• **EXERCISE BRIEF**
Every line of the data that includes "running" should be copied out.

• **RECORDS FOR THIS EXERCISE**
[Start of Attachment]
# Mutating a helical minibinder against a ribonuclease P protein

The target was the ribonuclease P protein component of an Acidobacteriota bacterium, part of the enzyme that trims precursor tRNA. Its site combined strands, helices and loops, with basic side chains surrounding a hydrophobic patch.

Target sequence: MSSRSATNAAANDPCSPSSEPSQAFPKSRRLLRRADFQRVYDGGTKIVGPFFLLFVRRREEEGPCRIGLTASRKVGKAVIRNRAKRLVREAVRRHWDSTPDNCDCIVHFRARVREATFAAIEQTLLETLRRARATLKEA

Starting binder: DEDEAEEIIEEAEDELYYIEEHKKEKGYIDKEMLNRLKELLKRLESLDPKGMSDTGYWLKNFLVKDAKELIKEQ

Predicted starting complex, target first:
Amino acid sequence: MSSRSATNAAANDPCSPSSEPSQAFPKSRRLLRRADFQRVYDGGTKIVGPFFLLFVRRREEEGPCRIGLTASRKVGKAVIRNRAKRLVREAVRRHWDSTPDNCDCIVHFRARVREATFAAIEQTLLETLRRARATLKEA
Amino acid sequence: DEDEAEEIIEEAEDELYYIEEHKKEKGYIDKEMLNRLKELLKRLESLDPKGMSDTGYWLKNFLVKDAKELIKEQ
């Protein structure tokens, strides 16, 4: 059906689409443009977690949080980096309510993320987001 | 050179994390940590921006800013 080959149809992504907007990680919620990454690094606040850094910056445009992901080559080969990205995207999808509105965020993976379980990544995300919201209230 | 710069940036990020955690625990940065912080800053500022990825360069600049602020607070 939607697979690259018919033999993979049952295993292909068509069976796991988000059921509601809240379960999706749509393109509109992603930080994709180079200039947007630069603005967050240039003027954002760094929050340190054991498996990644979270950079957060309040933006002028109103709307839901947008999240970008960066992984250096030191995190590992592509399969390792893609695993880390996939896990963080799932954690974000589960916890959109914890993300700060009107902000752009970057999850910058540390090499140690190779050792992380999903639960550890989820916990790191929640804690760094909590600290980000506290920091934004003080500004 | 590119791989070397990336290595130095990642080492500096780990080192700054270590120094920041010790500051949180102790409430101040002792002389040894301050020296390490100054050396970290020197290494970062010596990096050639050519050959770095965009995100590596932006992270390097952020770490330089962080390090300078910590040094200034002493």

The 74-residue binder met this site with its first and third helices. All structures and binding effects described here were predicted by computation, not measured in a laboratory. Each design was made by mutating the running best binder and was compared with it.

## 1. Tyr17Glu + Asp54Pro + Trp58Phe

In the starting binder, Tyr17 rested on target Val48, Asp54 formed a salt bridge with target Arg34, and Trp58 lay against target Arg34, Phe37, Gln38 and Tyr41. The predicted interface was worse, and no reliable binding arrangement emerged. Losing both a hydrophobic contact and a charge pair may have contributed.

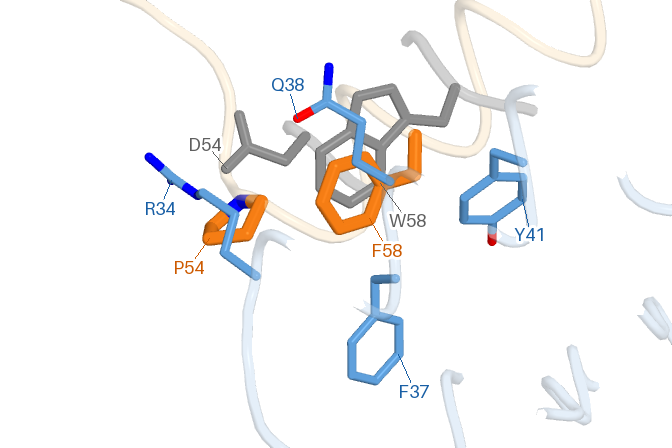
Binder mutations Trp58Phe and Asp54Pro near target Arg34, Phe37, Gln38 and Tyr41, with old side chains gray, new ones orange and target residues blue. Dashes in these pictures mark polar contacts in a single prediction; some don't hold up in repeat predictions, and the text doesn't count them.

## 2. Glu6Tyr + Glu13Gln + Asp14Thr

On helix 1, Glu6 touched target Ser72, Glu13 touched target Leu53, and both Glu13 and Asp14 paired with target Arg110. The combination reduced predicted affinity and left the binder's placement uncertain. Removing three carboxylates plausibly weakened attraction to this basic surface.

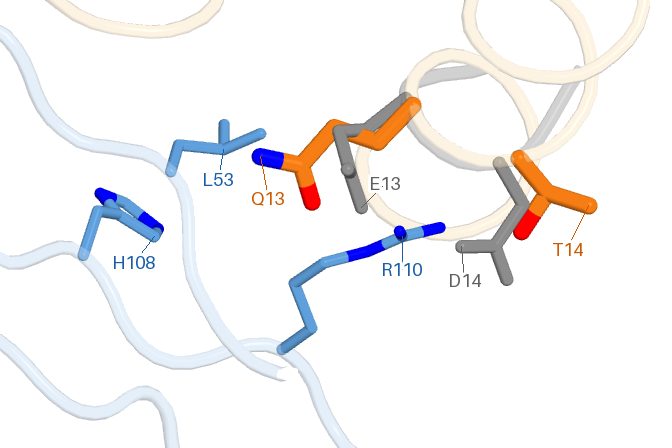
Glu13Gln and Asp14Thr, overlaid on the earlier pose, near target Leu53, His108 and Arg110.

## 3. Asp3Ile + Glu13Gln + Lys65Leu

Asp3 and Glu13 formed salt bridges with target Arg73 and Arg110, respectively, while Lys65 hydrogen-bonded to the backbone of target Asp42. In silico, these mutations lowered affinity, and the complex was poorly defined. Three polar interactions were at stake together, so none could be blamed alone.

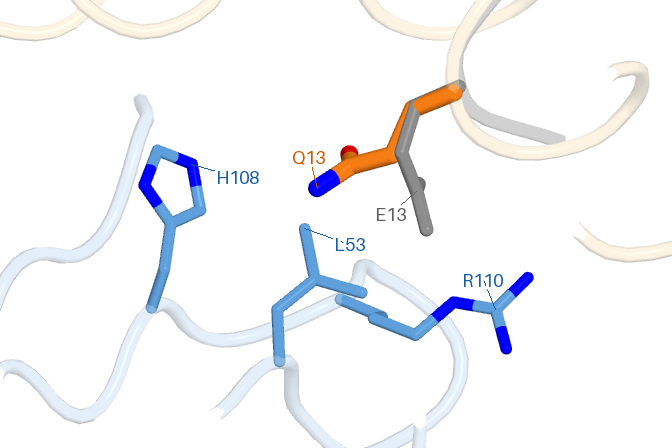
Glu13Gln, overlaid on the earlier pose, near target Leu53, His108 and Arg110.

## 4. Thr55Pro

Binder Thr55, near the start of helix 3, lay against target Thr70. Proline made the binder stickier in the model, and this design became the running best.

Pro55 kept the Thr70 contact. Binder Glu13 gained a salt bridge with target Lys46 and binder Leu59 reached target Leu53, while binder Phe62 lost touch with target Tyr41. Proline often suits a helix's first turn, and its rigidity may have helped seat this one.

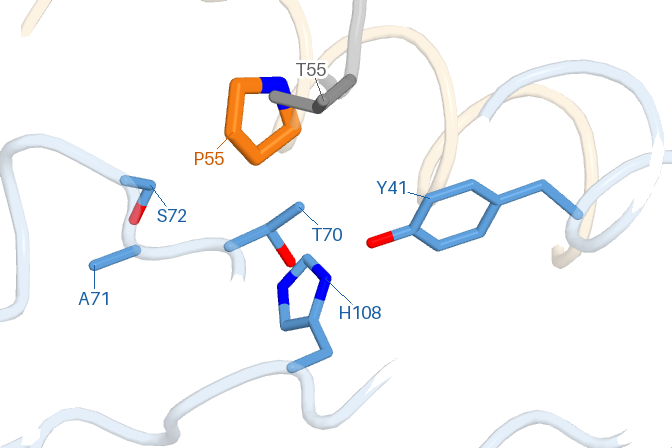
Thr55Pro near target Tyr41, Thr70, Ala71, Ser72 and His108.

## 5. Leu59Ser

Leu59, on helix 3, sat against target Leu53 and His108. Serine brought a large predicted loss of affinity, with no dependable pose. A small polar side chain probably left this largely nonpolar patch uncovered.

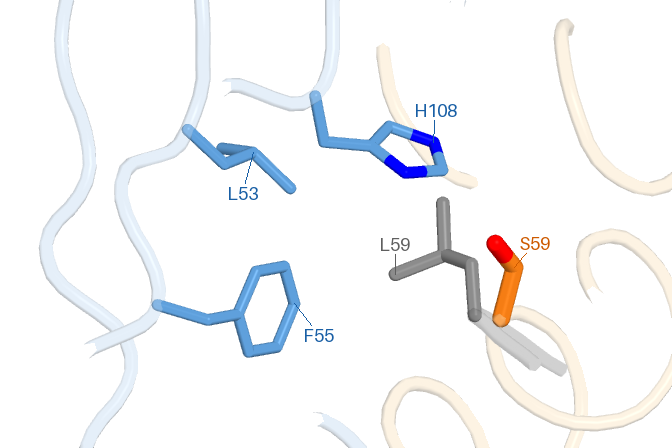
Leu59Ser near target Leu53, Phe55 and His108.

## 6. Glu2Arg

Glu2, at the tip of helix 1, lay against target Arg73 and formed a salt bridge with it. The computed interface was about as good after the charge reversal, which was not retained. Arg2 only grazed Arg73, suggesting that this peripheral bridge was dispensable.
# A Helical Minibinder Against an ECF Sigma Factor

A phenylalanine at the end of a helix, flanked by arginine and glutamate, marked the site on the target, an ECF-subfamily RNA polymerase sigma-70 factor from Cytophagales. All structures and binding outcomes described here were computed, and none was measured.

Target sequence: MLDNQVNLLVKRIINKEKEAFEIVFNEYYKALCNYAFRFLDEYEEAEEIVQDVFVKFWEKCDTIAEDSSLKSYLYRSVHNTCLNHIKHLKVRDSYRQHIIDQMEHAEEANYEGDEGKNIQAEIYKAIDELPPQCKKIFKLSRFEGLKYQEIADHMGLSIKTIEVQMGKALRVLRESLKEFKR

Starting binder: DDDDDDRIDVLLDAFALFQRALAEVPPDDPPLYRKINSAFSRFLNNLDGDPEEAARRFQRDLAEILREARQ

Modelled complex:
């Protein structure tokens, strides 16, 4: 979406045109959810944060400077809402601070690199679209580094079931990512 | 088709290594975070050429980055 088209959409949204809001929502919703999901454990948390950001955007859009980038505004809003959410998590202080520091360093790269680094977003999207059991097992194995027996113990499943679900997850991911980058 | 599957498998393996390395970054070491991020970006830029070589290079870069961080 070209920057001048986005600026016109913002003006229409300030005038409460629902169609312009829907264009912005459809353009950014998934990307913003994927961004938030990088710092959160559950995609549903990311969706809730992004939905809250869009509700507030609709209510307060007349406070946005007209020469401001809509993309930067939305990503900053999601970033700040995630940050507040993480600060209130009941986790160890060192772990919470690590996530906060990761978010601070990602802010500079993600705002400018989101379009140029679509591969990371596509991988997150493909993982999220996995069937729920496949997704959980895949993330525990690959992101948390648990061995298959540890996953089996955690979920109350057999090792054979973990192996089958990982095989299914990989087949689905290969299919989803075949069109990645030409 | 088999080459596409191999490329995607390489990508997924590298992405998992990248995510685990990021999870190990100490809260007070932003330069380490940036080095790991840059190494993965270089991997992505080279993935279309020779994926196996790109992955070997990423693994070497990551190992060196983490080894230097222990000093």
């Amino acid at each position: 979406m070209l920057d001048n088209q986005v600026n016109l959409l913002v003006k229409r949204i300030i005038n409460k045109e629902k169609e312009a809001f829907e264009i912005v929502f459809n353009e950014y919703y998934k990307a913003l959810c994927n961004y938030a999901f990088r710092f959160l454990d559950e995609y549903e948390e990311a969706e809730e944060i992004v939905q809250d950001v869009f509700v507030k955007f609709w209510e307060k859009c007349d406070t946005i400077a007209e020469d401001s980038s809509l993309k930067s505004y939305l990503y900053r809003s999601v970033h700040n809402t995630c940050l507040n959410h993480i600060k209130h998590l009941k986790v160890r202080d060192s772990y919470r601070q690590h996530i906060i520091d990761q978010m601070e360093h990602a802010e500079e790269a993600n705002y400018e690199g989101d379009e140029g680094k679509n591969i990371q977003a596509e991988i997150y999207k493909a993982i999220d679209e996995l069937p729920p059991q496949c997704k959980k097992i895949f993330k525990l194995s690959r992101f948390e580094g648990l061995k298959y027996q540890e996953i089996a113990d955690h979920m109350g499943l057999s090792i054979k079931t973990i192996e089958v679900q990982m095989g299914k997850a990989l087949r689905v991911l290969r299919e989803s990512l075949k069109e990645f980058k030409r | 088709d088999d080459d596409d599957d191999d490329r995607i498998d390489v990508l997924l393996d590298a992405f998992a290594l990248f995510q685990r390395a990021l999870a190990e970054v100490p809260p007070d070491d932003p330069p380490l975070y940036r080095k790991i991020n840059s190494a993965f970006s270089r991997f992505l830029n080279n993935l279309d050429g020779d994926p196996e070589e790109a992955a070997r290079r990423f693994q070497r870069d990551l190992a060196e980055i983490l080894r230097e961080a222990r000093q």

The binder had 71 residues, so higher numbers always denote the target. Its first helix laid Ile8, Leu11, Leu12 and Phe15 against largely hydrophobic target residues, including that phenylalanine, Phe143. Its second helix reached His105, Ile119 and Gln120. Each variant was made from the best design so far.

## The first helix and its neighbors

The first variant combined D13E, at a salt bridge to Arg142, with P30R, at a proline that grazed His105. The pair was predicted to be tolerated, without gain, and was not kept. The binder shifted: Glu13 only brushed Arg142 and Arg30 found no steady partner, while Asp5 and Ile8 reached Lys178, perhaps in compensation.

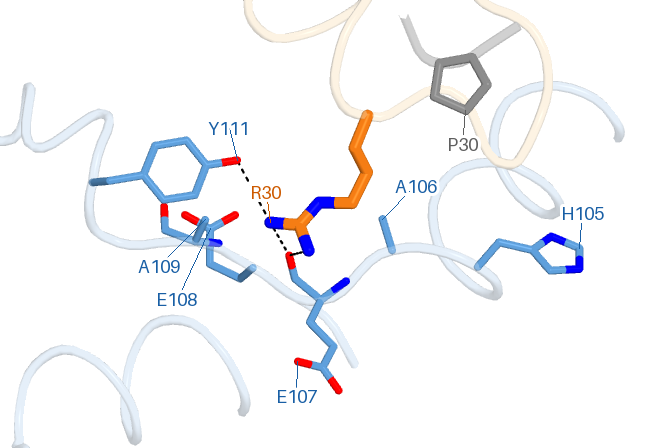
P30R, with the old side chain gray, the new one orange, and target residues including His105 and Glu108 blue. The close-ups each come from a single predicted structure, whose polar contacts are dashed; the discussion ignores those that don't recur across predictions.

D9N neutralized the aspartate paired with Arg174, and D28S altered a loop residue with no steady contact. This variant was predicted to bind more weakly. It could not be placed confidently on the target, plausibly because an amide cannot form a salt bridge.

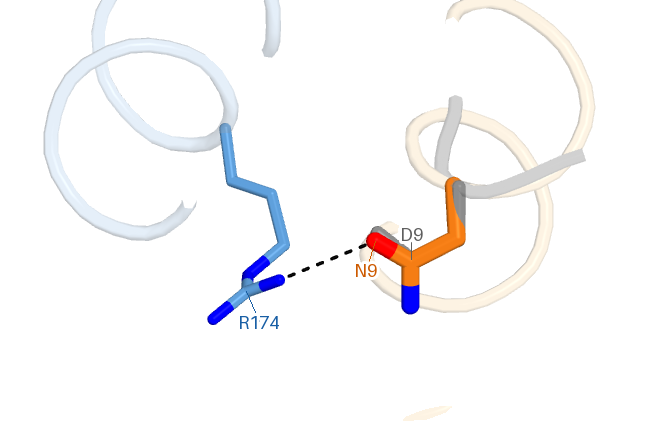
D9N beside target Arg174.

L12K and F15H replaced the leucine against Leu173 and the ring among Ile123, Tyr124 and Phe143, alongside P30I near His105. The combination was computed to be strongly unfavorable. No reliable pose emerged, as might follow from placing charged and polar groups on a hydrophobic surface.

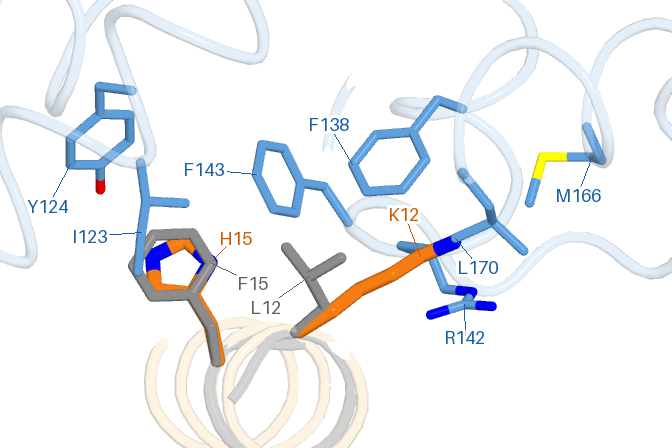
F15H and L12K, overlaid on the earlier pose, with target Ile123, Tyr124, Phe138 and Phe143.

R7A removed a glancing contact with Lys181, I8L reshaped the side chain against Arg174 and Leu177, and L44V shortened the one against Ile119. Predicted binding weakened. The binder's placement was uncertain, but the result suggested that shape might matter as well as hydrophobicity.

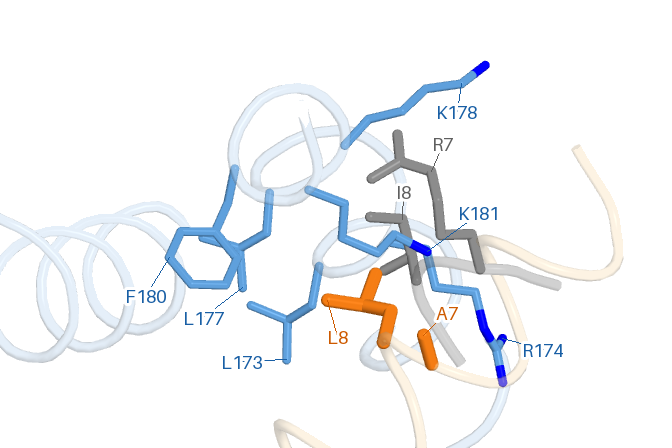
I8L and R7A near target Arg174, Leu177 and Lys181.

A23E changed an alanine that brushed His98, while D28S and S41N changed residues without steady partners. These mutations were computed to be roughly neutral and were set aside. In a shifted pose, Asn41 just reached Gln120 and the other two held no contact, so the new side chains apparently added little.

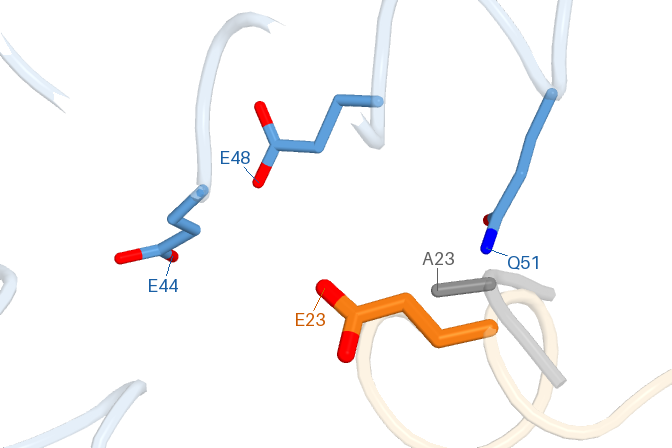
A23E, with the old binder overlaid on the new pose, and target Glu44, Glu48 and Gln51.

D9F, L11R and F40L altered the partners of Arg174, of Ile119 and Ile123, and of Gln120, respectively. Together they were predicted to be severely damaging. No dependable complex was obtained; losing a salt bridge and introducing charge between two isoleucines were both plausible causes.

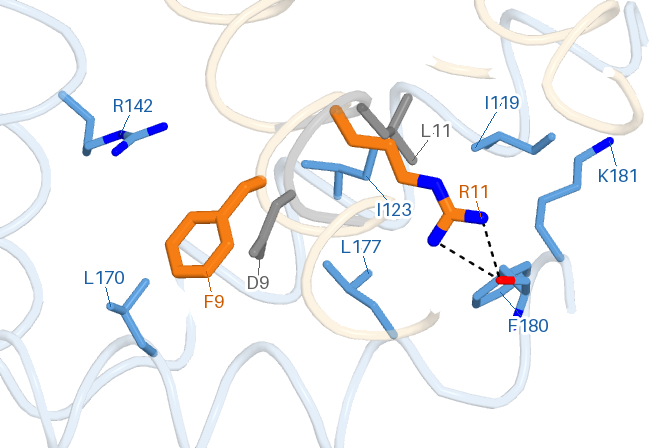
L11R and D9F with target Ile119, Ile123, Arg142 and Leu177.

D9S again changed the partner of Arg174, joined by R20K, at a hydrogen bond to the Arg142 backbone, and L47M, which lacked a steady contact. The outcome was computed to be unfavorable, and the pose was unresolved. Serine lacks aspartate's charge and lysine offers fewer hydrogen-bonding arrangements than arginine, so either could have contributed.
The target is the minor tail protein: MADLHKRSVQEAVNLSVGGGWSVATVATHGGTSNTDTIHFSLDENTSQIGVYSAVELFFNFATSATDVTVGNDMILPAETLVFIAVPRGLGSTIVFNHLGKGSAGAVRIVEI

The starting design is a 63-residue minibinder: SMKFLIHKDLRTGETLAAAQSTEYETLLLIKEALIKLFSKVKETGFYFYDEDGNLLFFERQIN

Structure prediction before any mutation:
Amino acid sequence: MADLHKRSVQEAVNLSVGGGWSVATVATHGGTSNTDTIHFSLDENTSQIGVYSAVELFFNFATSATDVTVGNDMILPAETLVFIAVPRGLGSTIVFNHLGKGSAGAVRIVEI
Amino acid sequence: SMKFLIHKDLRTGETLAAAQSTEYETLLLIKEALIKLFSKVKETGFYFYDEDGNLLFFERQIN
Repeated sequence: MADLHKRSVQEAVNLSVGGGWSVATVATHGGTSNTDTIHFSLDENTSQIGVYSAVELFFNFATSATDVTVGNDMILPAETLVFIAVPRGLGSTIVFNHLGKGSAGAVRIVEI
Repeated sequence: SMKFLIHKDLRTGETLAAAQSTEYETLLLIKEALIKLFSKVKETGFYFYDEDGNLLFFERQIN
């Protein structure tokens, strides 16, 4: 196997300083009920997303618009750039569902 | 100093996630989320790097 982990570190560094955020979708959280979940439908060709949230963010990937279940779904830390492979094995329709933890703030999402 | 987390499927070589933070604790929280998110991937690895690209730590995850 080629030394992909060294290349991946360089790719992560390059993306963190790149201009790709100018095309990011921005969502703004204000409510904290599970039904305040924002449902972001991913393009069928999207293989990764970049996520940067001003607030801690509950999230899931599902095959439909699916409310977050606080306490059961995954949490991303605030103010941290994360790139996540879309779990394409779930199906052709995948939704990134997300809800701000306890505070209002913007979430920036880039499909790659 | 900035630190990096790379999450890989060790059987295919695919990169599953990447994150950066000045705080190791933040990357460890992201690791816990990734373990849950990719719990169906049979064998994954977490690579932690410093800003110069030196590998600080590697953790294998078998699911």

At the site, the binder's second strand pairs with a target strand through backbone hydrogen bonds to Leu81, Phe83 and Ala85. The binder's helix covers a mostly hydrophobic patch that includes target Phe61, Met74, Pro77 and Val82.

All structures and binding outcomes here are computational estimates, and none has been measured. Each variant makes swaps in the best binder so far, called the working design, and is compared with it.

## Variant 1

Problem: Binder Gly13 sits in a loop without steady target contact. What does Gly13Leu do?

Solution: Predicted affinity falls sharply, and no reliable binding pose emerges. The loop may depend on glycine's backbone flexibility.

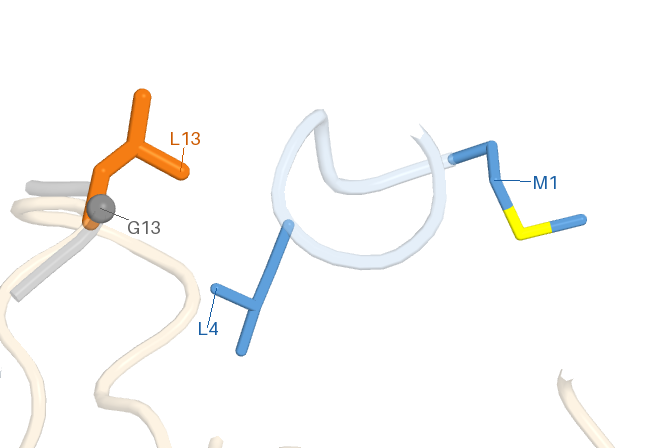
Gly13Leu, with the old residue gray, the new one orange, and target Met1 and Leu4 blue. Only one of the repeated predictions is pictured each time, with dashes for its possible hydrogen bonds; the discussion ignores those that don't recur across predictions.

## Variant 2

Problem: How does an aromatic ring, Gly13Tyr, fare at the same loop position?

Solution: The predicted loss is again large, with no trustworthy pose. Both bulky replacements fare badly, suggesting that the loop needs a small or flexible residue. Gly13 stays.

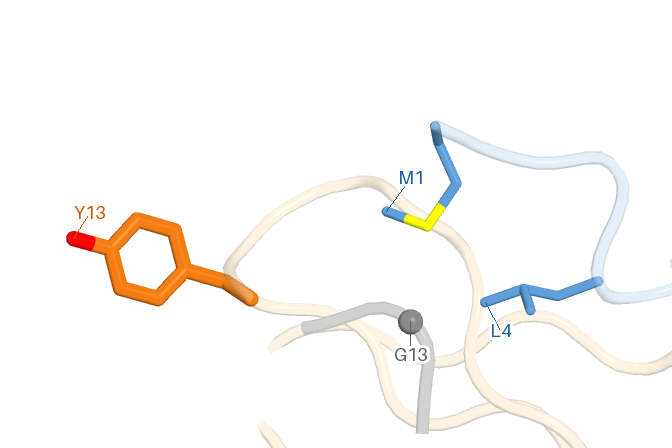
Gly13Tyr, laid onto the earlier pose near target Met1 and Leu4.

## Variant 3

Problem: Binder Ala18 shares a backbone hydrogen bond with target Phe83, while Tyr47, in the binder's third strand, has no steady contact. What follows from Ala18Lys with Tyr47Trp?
[End of Attachment]
• **ANSWER TO THIS PROBLEM**
The 74-residue binder met this site with its first and third helices. All structures and binding effects described here were predicted by computation, not measured in a laboratory. Each design was made by mutating the running best binder and was compared with it.
Binder Thr55, near the start of helix 3, lay against target Thr70. Proline made the binder stickier in the model, and this design became the running best.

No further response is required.